◆ **REQUIRED WORK**
Using the entries that follow, transcribe only the lines from the line with "The ring meets" to the line with "# Fitting a", both included, exactly as they stand and without pictures.

◆ **Extracted data entries**

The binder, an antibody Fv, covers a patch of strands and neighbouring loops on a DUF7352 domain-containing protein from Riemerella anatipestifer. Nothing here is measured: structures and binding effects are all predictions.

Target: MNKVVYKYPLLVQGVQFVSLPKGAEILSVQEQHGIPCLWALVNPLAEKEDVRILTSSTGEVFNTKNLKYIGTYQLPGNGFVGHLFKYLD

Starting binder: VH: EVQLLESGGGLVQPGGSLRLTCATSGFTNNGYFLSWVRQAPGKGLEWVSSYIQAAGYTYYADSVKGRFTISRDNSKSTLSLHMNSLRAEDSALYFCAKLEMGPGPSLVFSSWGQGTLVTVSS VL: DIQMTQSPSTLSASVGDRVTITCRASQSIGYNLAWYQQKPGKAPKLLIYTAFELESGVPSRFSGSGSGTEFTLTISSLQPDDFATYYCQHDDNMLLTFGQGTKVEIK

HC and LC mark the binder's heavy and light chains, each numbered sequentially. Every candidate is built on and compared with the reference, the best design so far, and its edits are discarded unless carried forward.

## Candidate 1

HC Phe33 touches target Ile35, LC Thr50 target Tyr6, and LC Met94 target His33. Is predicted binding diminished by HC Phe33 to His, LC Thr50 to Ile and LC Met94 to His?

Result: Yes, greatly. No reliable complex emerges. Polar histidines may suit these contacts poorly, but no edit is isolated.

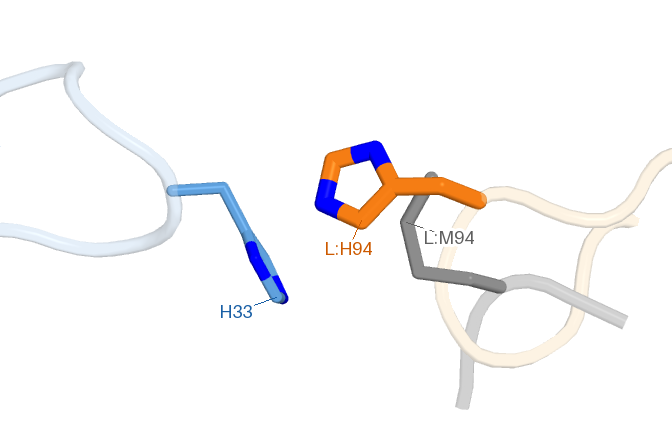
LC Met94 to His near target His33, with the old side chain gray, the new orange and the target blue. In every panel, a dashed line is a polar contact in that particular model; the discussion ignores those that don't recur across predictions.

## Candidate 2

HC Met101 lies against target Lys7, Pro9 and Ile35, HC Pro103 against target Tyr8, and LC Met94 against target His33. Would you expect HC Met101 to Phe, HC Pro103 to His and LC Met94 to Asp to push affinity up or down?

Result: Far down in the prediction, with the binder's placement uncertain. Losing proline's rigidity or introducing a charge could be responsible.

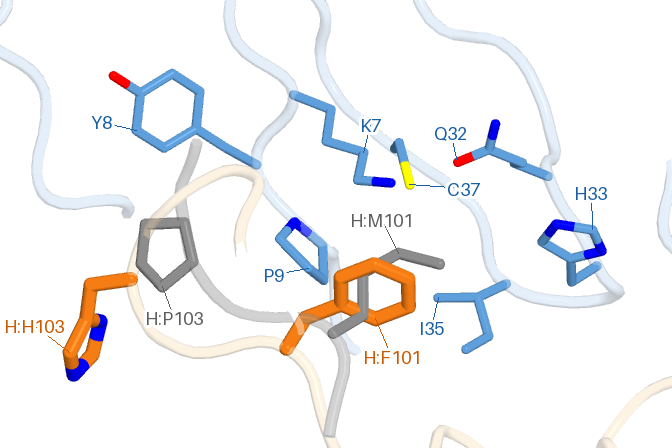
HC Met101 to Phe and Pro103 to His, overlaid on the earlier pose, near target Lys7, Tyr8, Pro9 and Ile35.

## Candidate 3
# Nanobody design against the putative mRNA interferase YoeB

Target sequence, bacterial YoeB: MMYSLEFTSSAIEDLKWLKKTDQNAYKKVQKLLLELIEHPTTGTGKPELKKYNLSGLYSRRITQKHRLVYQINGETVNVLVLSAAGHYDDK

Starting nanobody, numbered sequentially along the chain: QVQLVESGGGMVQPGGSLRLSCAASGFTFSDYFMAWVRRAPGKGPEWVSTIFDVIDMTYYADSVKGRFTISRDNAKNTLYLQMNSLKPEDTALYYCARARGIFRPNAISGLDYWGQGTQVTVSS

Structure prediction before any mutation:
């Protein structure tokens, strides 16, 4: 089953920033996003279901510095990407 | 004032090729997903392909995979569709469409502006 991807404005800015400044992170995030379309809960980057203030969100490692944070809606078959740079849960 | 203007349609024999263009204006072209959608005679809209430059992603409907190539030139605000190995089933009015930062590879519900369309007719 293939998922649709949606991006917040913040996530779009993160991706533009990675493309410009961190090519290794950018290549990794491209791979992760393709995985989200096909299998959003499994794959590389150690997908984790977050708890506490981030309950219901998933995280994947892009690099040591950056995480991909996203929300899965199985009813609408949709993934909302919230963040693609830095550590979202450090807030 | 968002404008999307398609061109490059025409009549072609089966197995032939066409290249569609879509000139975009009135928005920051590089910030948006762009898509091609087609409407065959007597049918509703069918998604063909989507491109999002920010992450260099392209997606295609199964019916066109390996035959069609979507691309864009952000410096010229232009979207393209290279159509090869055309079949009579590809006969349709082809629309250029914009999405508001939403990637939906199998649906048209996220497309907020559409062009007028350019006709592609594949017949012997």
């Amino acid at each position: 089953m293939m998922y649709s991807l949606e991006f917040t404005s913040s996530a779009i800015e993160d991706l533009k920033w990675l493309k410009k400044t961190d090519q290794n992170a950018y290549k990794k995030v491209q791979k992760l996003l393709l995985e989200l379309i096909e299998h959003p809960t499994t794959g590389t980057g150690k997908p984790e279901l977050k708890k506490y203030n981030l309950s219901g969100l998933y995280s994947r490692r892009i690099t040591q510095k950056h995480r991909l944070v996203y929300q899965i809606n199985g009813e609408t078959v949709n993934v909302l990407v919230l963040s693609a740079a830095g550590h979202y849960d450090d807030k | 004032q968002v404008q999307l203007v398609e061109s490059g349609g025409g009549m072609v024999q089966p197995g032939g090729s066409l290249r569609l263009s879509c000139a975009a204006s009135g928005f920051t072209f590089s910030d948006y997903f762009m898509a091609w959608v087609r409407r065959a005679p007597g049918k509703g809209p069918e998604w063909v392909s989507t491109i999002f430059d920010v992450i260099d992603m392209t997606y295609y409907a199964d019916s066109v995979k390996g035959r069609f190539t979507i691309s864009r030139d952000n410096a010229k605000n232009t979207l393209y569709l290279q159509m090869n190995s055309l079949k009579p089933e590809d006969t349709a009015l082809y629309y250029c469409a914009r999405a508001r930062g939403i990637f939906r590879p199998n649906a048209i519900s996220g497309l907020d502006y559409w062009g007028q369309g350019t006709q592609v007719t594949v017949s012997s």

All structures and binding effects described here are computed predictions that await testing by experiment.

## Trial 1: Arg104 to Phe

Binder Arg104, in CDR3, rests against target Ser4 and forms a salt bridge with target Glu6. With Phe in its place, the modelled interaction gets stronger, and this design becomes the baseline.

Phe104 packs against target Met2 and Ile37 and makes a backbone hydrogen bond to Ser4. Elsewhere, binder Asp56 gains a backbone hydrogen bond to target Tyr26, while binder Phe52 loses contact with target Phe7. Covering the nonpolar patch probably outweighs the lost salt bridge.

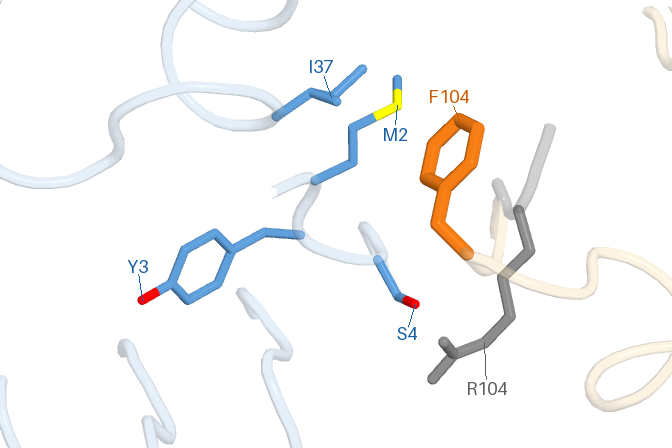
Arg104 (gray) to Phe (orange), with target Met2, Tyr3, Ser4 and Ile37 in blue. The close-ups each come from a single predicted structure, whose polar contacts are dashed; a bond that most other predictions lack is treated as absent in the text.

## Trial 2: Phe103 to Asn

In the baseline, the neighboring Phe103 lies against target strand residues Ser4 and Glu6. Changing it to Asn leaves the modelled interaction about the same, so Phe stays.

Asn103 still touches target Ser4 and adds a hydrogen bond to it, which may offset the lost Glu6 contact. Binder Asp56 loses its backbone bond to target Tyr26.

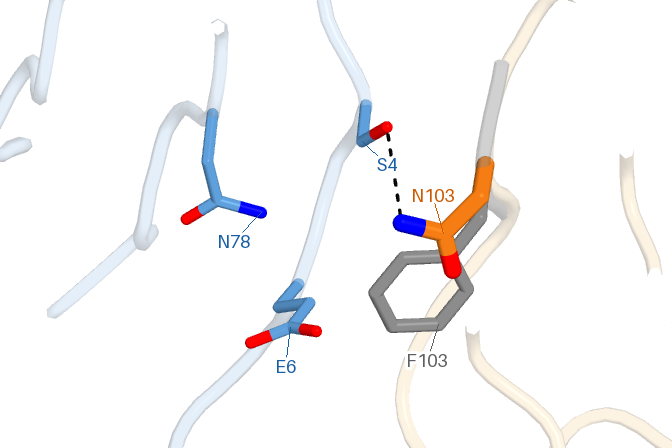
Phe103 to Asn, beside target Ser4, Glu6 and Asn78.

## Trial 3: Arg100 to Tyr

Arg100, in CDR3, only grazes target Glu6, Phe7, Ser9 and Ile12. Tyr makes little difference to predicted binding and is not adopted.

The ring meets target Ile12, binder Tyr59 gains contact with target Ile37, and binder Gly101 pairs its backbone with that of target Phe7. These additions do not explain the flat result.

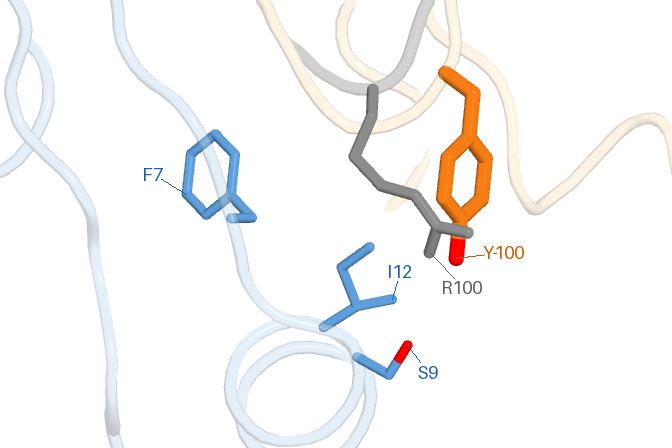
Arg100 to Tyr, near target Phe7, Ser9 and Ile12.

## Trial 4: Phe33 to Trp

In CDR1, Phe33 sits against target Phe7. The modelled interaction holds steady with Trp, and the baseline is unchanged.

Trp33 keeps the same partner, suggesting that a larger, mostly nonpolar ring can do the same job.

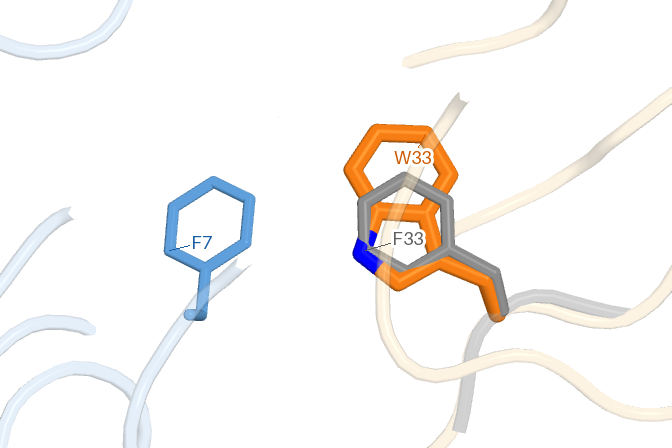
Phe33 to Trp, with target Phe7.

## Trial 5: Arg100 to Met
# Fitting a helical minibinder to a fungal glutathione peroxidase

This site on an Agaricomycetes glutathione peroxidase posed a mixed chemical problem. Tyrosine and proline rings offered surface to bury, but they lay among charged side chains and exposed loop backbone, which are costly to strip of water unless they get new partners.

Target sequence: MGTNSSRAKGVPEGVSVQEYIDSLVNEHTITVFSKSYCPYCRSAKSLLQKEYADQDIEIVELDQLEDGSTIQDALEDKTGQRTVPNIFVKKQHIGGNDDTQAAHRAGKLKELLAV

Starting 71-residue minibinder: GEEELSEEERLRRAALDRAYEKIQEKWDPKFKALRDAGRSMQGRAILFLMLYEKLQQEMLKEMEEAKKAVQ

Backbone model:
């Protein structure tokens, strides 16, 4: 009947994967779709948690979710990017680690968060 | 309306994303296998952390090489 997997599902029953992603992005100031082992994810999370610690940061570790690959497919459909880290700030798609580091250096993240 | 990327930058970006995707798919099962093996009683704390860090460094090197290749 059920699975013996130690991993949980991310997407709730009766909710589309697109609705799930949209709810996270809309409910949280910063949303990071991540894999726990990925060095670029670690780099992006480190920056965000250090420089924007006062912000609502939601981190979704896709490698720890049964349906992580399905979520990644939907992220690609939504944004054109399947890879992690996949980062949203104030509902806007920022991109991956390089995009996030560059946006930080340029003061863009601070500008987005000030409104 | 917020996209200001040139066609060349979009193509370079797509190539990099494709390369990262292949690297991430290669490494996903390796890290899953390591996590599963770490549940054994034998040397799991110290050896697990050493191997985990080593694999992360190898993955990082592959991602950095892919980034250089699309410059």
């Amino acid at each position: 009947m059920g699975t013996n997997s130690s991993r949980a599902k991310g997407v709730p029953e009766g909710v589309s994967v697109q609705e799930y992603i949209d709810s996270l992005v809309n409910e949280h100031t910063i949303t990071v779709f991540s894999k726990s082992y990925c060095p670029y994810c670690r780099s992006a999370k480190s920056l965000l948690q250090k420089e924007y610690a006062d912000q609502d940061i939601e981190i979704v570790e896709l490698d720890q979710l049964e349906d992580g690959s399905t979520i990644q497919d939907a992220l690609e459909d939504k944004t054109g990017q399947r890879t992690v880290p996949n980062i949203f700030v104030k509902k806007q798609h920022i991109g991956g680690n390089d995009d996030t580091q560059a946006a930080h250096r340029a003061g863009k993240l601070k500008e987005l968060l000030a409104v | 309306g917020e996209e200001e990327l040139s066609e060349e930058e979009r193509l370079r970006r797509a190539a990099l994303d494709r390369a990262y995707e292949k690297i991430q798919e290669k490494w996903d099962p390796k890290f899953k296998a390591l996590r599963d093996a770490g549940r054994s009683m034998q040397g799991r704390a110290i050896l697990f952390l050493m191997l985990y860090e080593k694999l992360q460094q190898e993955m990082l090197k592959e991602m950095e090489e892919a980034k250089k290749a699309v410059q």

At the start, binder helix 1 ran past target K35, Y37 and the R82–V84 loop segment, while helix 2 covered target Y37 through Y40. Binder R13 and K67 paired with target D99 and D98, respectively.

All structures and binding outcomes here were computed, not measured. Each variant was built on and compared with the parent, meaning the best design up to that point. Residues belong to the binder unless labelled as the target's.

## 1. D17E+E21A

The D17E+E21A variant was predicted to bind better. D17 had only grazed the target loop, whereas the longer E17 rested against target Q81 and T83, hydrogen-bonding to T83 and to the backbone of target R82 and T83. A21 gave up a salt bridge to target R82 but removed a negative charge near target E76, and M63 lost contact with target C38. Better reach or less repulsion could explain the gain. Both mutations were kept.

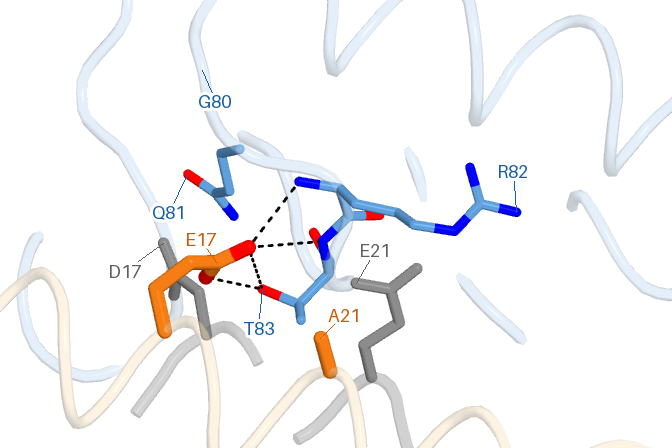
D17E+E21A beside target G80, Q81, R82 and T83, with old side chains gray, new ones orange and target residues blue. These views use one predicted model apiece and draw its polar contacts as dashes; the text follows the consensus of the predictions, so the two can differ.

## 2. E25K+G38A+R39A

◆ **SOLVED EXERCISE**
The ring meets target Ile12, binder Tyr59 gains contact with target Ile37, and binder Gly101 pairs its backbone with that of target Phe7. These additions do not explain the flat result.

Arg100 to Tyr, near target Phe7, Ser9 and Ile12.

## Trial 4: Phe33 to Trp

In CDR1, Phe33 sits against target Phe7. The modelled interaction holds steady with Trp, and the baseline is unchanged.

Trp33 keeps the same partner, suggesting that a larger, mostly nonpolar ring can do the same job.

Phe33 to Trp, with target Phe7.

## Trial 5: Arg100 to Met
# Fitting a helical minibinder to a fungal glutathione peroxidase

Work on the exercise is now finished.